女人不想接聽,當然是因為打來的是許久沒見,亦本不打算再見的母親,而更主要的原因,就是她手上還有堆積如山的工作尚待她趕快完成。
鮮有事情能讓她放下那些未完成的工作,那甚至已經成為一種習慣。這一次,她破例了。
她提著重重的公事包,跑到醫院,只見一些熟悉又陌生的臉孔靜默地看著她,她的目光甩開了這些臉孔,尋找躺在病床上碎碎念著她阿字的婆婆。
她揍近婆婆,握著她那乏力的手。
我在這,婆婆。
婆婆口中念念有詞,沒有回話。
母親重複又重複地說著婆婆的情況,那都是醫生跟她說的。女人沒一句聽進耳去。她只管搓弄著婆婆冰冷的胸和手,像要給她溫暖,好讓多少給她延長氣息。
媽,你常常掛念的孫女來了,你睜眼看看吧,媽……
母親每隔一會兒就重複這話一遍。
你最疼的孫女來了看你呢,聽不聽見啊……
其他親人也是這樣重複說著類似的話。
女人來到醫院剛好是晚上八時,她一直坐在婆婆的身邊,重複搓弄她的胸和手,母親和其他親人都重複說同樣的話。就這樣過了兩個小時。

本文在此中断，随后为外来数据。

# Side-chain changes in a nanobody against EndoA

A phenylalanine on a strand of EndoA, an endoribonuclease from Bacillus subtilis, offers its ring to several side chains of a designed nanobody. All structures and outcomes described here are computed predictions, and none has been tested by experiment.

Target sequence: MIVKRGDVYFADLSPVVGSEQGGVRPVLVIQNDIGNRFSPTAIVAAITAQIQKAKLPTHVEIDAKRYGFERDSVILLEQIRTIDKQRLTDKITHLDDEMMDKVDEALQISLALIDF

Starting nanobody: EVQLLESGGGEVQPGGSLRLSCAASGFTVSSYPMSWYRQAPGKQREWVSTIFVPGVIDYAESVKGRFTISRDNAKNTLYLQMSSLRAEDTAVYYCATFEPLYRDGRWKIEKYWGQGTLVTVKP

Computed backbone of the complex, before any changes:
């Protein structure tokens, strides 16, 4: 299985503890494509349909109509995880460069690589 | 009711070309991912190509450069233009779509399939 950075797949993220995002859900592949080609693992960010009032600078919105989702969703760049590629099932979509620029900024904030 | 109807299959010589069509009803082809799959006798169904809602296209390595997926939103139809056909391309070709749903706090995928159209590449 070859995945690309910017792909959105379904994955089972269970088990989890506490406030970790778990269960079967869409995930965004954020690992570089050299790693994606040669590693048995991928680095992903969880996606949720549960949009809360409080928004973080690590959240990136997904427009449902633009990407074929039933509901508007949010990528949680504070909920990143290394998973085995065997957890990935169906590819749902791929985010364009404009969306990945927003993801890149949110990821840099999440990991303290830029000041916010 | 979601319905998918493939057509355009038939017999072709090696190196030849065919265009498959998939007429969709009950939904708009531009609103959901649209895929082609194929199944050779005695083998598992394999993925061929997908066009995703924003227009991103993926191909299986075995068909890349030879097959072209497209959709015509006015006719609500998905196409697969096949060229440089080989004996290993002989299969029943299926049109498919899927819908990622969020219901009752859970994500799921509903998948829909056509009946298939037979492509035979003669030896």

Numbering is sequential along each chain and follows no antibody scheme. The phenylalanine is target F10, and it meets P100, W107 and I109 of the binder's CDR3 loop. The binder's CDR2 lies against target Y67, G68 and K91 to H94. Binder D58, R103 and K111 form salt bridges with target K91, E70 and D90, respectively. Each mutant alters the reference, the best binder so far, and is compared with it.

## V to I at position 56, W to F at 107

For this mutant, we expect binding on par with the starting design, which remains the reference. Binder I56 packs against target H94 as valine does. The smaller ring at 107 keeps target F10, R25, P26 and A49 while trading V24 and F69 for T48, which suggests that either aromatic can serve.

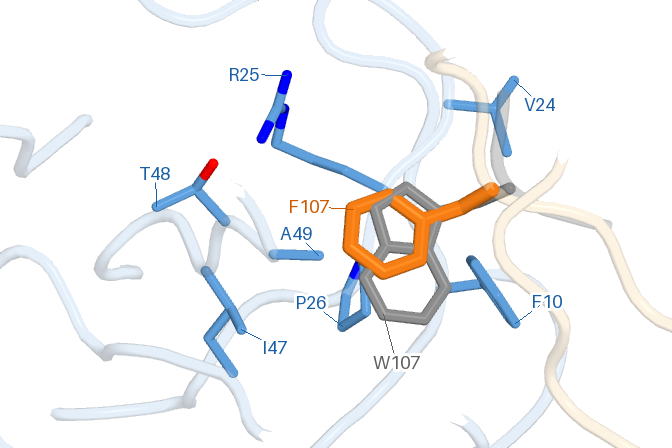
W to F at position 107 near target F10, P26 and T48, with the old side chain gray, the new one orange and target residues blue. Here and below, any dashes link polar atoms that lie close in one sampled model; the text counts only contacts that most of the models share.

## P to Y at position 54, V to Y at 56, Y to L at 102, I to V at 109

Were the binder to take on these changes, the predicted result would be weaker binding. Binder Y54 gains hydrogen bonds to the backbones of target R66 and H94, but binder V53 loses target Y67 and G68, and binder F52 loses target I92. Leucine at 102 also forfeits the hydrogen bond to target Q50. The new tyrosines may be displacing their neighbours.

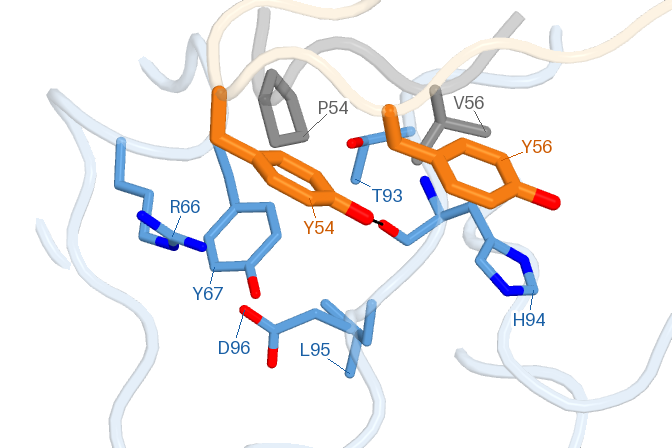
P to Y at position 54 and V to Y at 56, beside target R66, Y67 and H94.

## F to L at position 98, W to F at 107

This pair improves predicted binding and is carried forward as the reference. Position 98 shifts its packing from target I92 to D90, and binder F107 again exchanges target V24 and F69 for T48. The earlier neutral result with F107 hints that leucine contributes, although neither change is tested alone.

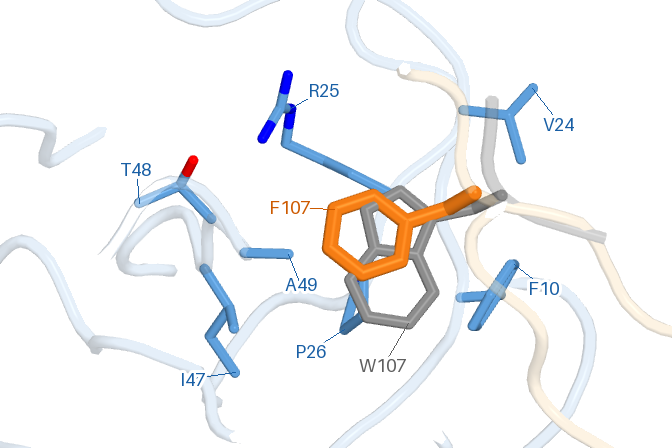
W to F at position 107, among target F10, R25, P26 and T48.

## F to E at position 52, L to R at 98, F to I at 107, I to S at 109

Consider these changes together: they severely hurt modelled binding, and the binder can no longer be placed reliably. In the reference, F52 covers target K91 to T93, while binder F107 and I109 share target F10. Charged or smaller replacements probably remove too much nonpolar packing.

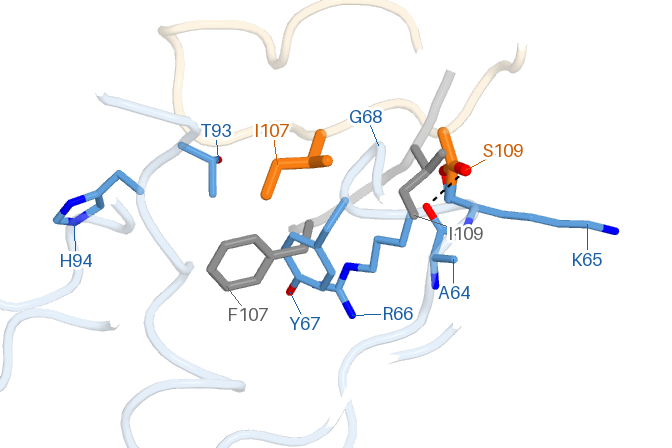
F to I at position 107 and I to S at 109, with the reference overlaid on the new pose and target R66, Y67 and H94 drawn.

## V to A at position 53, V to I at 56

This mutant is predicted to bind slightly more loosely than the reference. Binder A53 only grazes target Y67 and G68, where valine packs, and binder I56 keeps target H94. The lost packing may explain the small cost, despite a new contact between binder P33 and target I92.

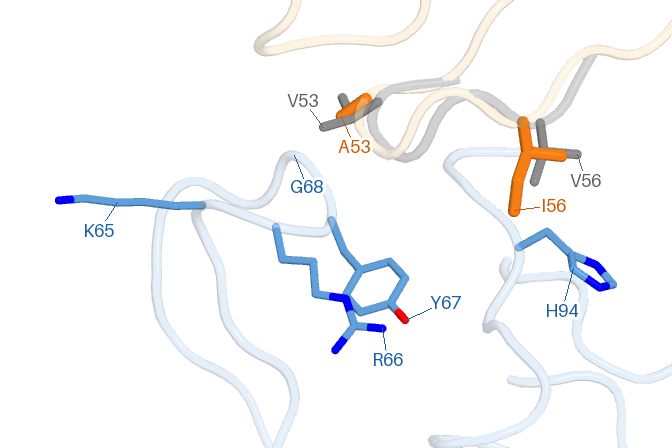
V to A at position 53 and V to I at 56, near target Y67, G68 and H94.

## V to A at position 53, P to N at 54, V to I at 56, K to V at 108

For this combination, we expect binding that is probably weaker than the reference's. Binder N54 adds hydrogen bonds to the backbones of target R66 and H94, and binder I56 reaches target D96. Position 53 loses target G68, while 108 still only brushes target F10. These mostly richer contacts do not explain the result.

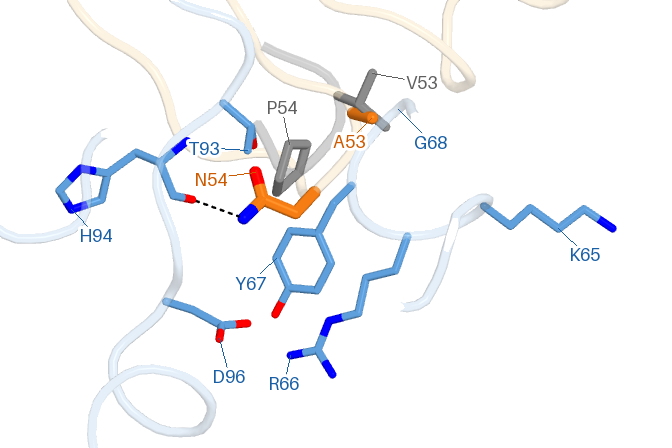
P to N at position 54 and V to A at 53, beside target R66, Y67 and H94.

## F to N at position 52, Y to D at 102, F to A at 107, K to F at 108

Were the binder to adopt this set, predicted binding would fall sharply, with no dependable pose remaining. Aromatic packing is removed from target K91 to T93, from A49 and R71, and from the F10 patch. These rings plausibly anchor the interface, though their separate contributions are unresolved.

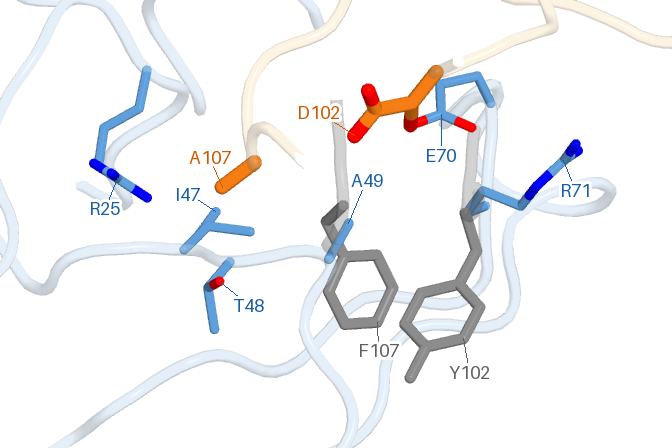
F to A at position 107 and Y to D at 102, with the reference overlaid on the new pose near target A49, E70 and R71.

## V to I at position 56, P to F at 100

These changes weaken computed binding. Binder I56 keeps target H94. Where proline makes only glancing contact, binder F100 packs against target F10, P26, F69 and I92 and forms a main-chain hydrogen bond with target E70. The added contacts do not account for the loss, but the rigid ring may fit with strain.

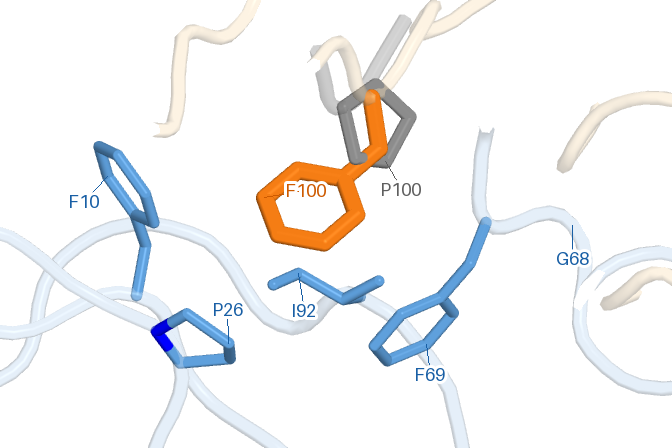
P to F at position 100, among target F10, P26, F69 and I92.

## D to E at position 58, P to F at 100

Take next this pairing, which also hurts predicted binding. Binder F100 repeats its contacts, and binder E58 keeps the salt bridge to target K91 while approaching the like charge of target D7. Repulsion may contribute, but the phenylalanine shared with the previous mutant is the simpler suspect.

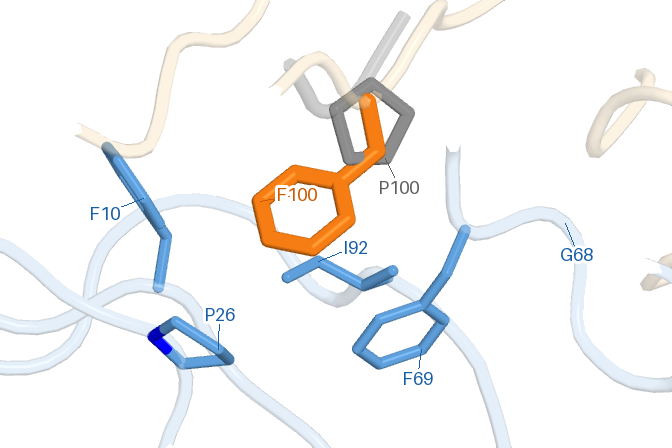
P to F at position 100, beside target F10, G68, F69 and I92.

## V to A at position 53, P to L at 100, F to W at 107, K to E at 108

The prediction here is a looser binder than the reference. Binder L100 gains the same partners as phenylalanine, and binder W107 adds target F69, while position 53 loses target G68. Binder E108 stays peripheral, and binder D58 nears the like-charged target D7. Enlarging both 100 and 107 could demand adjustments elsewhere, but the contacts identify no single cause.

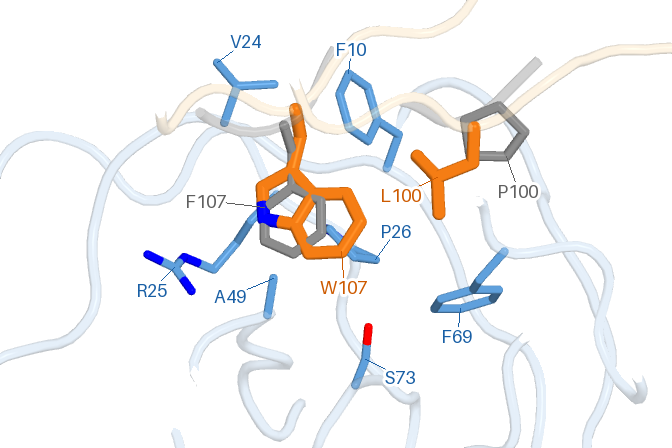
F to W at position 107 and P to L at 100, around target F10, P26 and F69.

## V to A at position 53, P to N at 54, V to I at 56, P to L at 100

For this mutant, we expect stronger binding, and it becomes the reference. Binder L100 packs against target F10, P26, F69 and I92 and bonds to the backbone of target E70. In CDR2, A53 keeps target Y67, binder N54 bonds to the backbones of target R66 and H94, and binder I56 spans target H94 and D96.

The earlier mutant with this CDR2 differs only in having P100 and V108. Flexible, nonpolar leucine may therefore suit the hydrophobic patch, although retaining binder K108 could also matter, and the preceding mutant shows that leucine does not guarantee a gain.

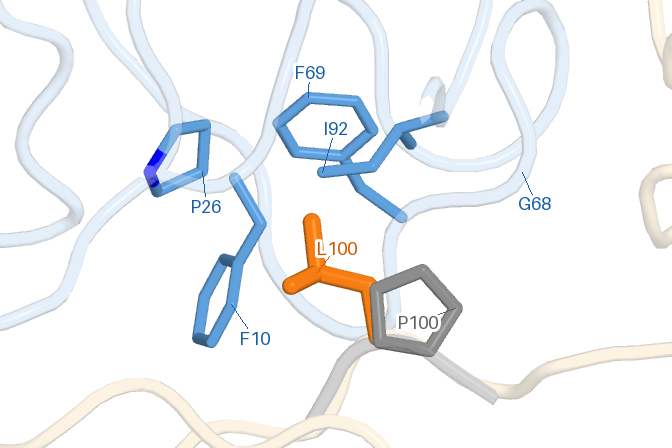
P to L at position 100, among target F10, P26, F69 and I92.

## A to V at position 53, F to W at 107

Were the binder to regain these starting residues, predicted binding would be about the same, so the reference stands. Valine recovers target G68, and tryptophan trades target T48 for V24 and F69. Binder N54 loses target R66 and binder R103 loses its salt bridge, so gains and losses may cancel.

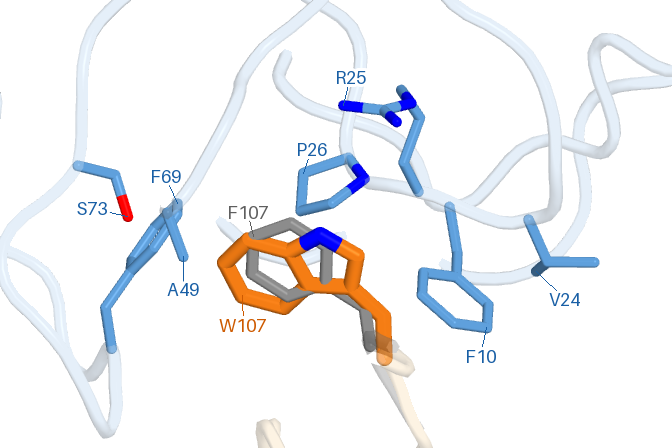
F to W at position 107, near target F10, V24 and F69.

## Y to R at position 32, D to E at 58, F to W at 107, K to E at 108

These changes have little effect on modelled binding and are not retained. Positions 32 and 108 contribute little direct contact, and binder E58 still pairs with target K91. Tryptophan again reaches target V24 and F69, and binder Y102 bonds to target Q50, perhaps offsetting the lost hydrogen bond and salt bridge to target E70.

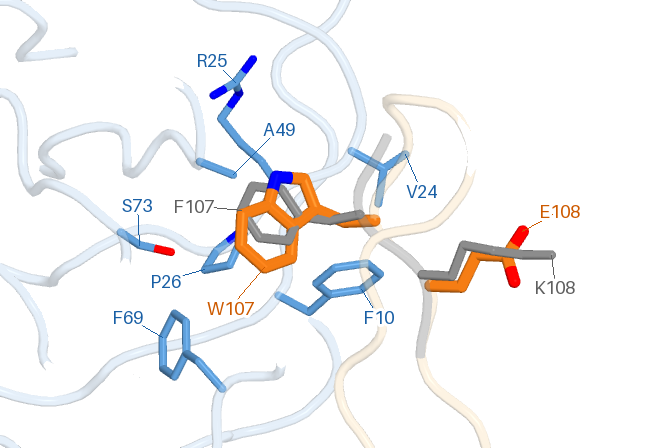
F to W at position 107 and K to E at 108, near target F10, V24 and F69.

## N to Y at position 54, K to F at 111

在這段時間,護士進來過好幾次,都是因為隔鄰床位的一個婆婆按鐘,重複又重複地呼喊:我呼吸不了,我呼吸不了……
女人看見那婆婆不停地把呼吸器拿掉,然後按鐘,接著大喊:我呼吸不了,我呼吸不了……
女人提著重重的公事包趕往醫院,是為了見婆婆最後一面,在路上她以為真的只能看見最後一瞬,沒想到過了兩個多小時,婆婆好像還有一絲氣息,儀器板上的指示仍然微微活動著。
她的手也累了。母親和親人重複的話也聽得有點厭煩了,她抓緊婆婆軟弱無力的手足有兩個多小時,她原本打算把手鬆開,卻又感到不好意思。
她的舅父不知從何時開始念起她聽不懂的經文,據舅父解釋,是幫助婆婆安然到極樂世界去的,讓她不用繼續在人世間受折磨。
媽,你安心去吧,你最疼的孫女都來了,所有人都在,你再不用掛心我們了,安心去吧。
母親重複又重複說出這樣的話。
躺在床上一動不動的婆婆,讓整個時空都凝固了,女人只感到整個病房像快要掉進一個漩渦之中,讓所有人都萬劫不復。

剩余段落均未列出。